Task description - Every line below that holds "leave" must be copied.

[Stored items]

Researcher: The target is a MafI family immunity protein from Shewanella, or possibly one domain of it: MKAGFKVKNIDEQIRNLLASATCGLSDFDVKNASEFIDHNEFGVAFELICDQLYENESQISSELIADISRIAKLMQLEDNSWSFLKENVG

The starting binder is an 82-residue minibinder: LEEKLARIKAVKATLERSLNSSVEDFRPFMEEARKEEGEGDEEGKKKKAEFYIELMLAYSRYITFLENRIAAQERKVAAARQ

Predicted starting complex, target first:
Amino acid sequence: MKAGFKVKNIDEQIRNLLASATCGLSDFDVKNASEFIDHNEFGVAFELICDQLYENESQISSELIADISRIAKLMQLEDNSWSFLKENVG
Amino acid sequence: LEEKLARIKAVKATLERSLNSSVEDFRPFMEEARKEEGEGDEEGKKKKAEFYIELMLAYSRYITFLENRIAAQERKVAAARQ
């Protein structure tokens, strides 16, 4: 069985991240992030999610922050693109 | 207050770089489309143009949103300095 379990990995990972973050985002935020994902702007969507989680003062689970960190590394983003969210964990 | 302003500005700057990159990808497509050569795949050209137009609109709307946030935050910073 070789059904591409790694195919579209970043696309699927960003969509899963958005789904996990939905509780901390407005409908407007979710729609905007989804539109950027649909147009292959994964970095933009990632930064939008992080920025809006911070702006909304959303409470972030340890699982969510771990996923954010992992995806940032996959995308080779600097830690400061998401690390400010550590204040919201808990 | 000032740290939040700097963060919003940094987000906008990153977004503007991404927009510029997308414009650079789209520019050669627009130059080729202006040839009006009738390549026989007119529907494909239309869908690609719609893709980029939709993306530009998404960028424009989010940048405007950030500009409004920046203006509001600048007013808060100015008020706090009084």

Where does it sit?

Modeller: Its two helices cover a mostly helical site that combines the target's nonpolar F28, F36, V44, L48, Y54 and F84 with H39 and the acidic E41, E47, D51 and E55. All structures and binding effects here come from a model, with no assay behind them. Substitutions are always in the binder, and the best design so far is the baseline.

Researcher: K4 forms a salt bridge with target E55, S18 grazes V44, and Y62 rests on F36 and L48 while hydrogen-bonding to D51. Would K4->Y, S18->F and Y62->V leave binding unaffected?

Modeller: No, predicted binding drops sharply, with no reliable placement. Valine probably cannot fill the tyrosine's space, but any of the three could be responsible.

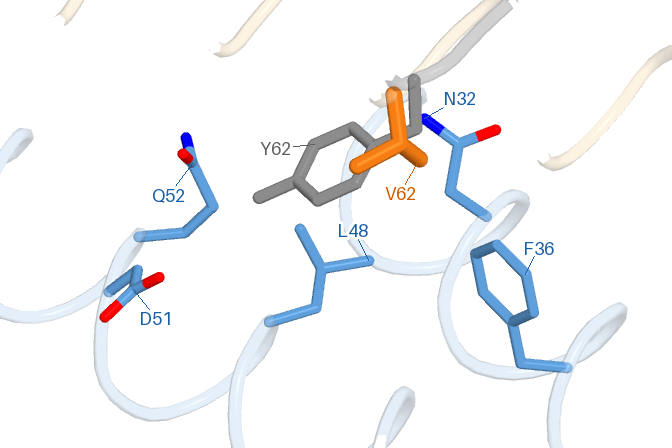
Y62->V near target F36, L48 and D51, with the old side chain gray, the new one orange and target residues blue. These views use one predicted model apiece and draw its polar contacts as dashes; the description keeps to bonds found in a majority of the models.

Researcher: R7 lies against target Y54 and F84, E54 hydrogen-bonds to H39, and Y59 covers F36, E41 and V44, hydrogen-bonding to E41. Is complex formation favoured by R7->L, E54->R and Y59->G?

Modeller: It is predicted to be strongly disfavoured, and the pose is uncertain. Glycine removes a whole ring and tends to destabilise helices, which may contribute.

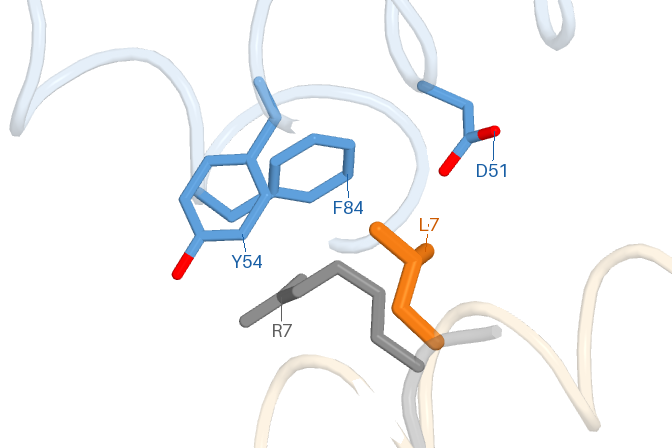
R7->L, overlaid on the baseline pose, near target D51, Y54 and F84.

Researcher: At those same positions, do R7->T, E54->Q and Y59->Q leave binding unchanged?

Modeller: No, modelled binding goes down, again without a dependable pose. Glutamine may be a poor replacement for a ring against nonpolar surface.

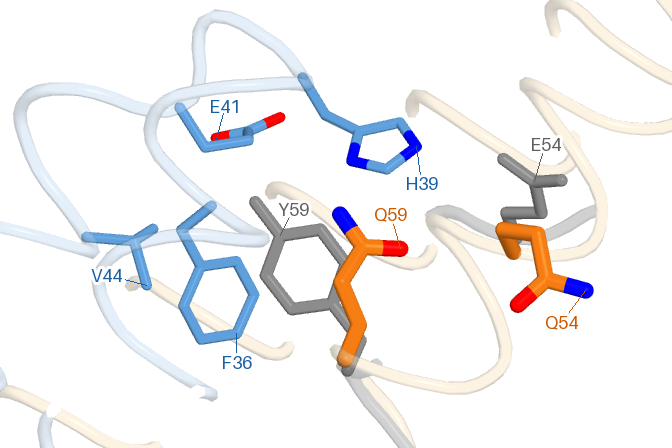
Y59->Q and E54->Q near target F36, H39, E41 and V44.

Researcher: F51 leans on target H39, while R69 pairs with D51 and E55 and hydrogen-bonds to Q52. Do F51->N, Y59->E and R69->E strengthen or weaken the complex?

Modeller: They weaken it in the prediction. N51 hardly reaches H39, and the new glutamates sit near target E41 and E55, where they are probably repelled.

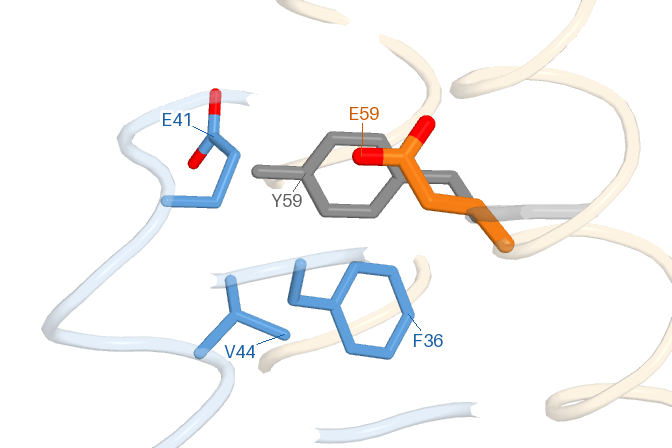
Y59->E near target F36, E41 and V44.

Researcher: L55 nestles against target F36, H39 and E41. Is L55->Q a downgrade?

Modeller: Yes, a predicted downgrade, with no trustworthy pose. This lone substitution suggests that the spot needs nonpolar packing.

Answer to the problem -
Researcher: K4 forms a salt bridge with target E55, S18 grazes V44, and Y62 rests on F36 and L48 while hydrogen-bonding to D51. Would K4->Y, S18->F and Y62->V leave binding unaffected?
Researcher: At those same positions, do R7->T, E54->Q and Y59->Q leave binding unchanged?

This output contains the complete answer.